Salah satu contoh bangunan dan fasilitas yang masih bisa dinikmati warga Kota Bogor hingga saat ini adalah Istana Bogor. Istana ini dibangun pada 1745 oleh Gubernur Jenderal Hindia Belanda saat itu, Baron van Inhoff. Kemudian, dilanjutkan dengan pembuatan Kebun Raya oleh Gubernur Jenderal pada masa kependudukan Inggris, Thomas Raffles.
Dalam masa-masa pendudukan Belanda dan Inggris, Bogor menjelma menjadi kota impian. Kota tersebut dijadikan pusat pendidikan, penelitian, dan peristirahatan karena lokasinya yang sangat mendukung. Tidak heran, karena kota ini berada di ketinggian 190 meter sampai 330 meter di atas permukaan laut.

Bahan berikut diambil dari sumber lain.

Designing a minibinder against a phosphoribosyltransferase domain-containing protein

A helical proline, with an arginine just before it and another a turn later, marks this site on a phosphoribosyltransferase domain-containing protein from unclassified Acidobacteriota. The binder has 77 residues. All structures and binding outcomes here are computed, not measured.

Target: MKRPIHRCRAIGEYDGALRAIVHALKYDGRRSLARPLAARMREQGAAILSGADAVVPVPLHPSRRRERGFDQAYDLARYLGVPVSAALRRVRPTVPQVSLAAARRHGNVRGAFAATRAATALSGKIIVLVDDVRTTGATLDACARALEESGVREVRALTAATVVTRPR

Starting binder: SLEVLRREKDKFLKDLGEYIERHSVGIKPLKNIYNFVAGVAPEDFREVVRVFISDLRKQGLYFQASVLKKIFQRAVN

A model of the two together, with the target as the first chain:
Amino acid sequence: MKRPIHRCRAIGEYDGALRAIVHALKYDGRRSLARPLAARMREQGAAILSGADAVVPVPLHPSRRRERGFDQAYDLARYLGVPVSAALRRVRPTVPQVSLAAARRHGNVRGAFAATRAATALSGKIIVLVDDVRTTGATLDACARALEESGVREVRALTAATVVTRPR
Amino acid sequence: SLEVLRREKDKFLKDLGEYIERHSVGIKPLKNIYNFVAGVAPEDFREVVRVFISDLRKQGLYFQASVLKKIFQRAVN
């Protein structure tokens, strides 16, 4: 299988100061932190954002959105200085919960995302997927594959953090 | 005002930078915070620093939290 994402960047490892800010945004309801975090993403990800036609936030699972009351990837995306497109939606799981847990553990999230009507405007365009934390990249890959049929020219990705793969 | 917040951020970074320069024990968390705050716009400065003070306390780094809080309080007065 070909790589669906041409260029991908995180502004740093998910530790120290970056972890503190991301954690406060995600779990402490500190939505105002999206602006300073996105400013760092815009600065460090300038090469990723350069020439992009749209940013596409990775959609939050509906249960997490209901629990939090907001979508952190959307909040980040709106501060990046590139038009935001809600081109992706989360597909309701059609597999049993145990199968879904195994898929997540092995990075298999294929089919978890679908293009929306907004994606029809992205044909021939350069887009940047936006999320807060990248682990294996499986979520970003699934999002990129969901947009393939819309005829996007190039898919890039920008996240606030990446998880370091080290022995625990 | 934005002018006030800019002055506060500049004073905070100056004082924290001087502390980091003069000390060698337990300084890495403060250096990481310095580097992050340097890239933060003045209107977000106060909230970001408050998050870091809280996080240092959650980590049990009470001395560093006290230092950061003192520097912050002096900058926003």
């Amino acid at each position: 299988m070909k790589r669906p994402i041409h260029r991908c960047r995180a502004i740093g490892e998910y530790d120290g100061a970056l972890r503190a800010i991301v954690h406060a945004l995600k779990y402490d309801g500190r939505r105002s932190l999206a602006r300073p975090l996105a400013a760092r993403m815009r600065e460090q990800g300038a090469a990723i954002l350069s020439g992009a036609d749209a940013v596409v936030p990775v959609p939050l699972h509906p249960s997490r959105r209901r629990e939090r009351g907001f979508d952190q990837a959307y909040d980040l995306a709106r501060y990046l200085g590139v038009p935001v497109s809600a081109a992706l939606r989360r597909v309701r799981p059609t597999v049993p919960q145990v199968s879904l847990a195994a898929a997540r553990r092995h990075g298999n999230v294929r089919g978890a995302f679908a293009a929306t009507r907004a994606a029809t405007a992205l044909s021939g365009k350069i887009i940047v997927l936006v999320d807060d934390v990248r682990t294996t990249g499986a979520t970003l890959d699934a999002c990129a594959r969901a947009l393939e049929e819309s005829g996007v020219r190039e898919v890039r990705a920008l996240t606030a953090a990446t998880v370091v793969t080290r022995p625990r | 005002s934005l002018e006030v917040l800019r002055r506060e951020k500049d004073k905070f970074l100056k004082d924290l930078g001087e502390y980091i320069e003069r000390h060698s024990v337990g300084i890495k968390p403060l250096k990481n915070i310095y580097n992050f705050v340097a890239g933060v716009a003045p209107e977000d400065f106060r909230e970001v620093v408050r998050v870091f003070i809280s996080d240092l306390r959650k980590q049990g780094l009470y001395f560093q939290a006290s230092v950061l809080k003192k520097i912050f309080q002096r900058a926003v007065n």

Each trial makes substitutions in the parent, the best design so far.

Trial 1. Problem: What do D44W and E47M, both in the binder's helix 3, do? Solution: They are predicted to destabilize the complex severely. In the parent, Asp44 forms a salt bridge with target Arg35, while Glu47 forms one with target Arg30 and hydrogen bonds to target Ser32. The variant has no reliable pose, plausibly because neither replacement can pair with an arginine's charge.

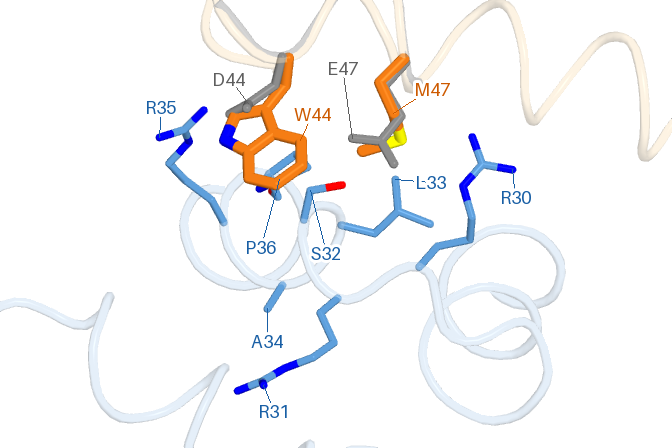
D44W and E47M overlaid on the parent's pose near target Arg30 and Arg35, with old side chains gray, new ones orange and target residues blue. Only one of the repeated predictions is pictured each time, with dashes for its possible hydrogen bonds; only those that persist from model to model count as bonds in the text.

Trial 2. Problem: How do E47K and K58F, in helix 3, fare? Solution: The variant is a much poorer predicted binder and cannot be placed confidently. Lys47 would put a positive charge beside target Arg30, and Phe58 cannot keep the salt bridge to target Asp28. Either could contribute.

Lokasi ini membuat temperaturnya cukup rendah dan sejuk. Bahkan, pada bulan Desember hingga Januari, Kota Bogor bisa sedingin 21,8 derajat celsius. Namun, benarkah kini Kota Bogor masih menjadi "Kota Taman" impian?
Tampaknya julukan "Kota dalam Taman" hanyalah romantisme masa silam. Sebab, Bogor terbaru adalah kota yang gamang, kota yang tak memiliki kejelasan identitas dan karakter. Panas, sesak, kumuh, kotor, dan semrawut.

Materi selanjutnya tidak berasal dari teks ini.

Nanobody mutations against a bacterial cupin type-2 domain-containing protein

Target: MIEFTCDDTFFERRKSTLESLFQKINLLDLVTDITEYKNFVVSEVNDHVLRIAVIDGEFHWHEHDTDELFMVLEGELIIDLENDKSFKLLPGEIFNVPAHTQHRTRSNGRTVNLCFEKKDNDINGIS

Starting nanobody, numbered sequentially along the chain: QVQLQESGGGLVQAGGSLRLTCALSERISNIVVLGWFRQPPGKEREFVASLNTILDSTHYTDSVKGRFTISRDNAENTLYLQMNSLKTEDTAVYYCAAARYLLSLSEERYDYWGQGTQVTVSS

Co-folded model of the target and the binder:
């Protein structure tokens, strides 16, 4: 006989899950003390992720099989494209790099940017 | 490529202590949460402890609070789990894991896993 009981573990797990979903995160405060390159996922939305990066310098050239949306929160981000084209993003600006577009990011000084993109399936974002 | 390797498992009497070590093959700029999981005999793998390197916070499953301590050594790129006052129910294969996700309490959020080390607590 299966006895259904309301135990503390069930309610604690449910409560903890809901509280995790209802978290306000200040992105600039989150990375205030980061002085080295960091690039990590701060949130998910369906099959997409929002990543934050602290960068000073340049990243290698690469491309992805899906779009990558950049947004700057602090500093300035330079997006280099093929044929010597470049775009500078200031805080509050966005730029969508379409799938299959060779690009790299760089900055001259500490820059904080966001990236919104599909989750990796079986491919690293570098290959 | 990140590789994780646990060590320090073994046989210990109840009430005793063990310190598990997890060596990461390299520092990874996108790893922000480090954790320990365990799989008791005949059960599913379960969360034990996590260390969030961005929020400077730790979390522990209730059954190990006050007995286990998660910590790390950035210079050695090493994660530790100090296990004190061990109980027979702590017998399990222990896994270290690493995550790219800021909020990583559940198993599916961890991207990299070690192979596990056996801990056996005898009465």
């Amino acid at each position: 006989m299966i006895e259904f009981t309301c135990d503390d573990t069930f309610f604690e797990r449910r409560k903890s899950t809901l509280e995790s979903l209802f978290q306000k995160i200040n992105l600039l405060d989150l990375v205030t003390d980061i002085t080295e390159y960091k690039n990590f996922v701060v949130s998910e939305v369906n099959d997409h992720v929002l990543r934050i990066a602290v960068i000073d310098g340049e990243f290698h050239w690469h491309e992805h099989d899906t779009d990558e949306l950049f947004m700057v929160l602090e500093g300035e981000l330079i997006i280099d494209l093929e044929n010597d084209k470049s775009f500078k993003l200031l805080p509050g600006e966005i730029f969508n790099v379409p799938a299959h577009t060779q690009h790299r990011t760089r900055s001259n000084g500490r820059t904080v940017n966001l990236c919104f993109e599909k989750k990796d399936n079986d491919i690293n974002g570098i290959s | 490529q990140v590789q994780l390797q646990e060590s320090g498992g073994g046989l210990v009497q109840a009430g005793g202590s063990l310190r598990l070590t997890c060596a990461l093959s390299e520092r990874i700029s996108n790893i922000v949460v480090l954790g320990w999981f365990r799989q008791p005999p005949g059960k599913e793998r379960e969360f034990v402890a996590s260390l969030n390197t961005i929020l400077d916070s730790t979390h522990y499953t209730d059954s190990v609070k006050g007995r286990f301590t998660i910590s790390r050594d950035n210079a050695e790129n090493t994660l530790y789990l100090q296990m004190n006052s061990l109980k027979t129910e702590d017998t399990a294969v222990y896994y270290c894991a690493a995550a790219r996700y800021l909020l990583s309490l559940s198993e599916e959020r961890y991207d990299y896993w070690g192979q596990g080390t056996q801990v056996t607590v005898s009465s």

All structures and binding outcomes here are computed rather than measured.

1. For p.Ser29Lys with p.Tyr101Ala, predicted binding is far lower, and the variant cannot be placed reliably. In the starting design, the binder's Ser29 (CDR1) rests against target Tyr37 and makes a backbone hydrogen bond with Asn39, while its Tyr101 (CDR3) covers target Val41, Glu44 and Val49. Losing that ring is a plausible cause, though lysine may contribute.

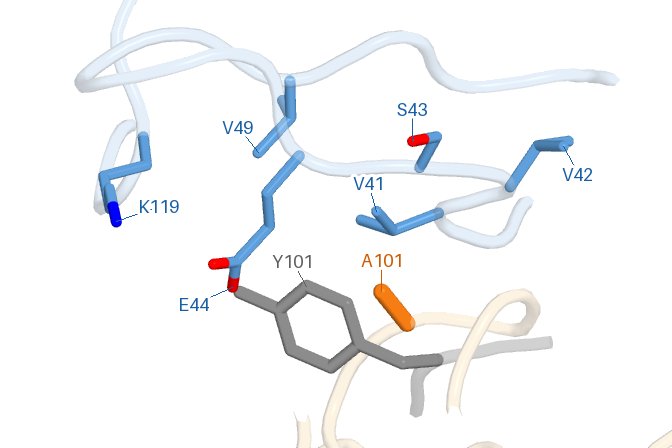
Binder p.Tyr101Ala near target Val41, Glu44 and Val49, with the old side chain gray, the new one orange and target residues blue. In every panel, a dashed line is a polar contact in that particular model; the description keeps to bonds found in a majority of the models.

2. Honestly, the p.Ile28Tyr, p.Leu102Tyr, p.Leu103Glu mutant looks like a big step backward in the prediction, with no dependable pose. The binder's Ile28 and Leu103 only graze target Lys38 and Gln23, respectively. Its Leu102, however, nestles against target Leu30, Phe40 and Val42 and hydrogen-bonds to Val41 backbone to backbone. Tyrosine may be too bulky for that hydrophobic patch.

"Populasi bertambah, pembangunan sporadis dan kehilangan orientasi," ujar Yayat Supriyatna, pengamat perkotaan dari Universitas Trisakti, Jakarta, kepada Kompas.com, Jumat (27/9/2013).
Endah Wahyuningtias dari FMIPA UI dalam publikasi Lontar Universitas Indonesia berpendapat, bertambahnya jumlah penduduk secara konstan ditengarai karena adanya faktor penarik, seperti makin banyaknya fasilitas sosial-ekonomi dan statusnya sebagai kota penyangga Jakarta.
Kepala Pusat Konservasi Tumbuhan (PKT) Kebun Raya Bogor Mustaid Siregar, seperti dikutip Antara, mengatakan, pesatnya pembangunan di Kota Bogor menyebabkan keberadaan Kebun Raya kian terancam. Tidak hanya karena polusi udara, tetapi juga ketersediaan air.